### INSTRUCTIONS FOR THE TASK
In the listing below, find the line that contains "Binder Asn59 had" and the line that contains "## Variant 4: F51V, L56F". Quote both and every line between them, exactly, and nothing more.
SUPPLIED MATERIAL START
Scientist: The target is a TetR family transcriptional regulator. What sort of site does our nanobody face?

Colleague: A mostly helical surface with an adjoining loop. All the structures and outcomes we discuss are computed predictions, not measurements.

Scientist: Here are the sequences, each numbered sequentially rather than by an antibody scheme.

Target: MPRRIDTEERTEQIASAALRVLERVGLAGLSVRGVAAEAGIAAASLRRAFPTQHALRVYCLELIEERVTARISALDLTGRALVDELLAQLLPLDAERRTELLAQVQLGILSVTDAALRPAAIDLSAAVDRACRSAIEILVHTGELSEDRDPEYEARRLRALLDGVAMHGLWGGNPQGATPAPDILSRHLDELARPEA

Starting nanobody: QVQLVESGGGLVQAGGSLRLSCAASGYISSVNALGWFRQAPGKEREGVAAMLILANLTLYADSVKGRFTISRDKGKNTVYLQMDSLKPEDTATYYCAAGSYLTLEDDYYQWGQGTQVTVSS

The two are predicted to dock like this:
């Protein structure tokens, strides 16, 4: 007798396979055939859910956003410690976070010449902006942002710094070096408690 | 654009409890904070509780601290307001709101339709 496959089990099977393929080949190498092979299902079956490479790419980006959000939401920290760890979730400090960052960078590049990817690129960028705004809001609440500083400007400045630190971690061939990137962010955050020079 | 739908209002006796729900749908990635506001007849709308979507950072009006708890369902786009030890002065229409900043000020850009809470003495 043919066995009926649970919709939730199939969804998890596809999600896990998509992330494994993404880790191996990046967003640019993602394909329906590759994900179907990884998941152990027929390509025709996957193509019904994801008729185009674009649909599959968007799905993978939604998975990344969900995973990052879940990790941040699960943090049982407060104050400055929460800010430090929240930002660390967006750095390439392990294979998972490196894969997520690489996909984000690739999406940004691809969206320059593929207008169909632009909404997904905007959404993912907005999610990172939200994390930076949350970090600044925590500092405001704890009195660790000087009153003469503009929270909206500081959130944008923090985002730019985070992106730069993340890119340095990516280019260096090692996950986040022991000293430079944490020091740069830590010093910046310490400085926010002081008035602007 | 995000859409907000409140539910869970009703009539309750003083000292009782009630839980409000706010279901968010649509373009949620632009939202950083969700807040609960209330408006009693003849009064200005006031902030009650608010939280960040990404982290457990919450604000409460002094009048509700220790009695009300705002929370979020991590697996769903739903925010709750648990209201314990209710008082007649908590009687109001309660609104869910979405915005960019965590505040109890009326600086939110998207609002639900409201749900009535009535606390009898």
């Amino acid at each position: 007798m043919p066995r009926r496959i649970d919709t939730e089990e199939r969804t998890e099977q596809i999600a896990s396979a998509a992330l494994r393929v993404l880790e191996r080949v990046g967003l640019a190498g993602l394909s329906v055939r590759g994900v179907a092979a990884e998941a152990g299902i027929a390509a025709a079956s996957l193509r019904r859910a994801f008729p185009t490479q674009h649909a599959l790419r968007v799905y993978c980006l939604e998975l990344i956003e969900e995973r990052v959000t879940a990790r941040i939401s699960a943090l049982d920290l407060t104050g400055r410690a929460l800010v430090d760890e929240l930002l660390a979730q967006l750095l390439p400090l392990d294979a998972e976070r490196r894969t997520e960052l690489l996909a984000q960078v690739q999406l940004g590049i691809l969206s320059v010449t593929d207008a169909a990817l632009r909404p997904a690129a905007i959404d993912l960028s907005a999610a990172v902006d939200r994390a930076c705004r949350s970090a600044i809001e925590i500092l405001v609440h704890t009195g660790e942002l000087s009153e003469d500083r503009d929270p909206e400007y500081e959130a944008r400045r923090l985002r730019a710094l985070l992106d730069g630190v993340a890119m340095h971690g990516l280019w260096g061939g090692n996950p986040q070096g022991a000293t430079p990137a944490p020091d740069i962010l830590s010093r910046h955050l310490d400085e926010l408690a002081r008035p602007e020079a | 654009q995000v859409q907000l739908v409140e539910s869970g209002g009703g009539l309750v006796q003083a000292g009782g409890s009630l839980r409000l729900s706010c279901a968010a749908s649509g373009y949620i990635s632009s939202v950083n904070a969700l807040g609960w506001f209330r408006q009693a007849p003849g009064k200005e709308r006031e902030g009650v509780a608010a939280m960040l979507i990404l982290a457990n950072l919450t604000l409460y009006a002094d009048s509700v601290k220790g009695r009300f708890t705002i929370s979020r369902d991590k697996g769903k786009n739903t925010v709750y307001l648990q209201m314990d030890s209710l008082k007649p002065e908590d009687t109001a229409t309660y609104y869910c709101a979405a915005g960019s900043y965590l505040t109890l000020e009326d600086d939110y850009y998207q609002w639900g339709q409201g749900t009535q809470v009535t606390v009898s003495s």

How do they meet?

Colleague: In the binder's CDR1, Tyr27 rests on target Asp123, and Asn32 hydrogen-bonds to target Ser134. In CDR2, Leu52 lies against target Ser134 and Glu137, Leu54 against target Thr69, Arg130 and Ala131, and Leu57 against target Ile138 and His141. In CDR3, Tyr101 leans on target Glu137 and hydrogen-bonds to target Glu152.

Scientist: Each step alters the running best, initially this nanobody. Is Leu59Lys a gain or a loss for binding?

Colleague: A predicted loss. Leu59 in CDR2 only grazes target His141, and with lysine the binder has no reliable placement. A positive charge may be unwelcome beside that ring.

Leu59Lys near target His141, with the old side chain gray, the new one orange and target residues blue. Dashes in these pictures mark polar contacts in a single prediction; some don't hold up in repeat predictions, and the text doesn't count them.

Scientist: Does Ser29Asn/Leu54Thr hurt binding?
SUPPLIED MATERIAL END
SUPPLIED MATERIAL START
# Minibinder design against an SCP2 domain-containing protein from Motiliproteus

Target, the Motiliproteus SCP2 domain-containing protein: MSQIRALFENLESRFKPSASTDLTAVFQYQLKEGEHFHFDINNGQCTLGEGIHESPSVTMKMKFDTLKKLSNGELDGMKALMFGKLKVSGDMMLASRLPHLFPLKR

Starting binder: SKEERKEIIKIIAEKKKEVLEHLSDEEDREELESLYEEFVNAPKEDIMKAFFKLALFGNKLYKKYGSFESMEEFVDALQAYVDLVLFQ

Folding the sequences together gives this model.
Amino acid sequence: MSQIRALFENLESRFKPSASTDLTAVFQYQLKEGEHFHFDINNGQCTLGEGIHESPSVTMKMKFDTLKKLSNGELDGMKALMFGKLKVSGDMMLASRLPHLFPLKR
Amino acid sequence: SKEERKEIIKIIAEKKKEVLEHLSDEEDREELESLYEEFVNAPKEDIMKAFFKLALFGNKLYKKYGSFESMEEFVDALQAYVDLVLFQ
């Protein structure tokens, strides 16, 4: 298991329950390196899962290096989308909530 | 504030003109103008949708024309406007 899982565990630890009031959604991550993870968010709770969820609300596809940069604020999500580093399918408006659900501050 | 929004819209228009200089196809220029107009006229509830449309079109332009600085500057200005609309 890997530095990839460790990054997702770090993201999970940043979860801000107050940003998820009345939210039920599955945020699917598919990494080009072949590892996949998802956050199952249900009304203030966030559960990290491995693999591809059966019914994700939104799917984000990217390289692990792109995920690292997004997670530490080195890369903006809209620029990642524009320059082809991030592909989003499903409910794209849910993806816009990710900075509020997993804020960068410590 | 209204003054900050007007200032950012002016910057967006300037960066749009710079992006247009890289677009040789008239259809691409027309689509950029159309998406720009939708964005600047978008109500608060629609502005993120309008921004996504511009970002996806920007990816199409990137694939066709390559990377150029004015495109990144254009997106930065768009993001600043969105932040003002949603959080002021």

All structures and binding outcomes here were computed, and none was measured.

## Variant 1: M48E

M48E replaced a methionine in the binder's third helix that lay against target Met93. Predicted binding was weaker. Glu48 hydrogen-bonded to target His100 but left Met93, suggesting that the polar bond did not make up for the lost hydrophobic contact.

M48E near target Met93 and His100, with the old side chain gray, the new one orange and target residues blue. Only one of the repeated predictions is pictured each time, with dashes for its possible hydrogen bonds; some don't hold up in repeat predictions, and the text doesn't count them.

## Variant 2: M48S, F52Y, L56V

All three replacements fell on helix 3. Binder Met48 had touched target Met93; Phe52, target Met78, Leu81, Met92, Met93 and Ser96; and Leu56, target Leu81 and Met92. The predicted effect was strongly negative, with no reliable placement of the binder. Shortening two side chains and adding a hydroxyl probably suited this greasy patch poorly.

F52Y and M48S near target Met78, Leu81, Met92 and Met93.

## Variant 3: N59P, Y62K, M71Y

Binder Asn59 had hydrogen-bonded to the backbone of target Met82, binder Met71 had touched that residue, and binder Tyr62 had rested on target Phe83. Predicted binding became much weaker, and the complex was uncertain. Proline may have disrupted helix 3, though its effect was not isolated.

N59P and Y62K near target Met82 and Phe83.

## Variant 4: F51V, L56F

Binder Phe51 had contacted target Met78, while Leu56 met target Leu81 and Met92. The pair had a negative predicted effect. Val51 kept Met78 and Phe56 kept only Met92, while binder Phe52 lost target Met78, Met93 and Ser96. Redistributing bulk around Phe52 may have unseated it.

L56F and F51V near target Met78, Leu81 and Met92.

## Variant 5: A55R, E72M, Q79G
SUPPLIED MATERIAL END
### RESPONSE TO THIS EXERCISE
Binder Asn59 had hydrogen-bonded to the backbone of target Met82, binder Met71 had touched that residue, and binder Tyr62 had rested on target Phe83. Predicted binding became much weaker, and the complex was uncertain. Proline may have disrupted helix 3, though its effect was not isolated.

N59P and Y62K near target Met82 and Phe83.

## Variant 4: F51V, L56F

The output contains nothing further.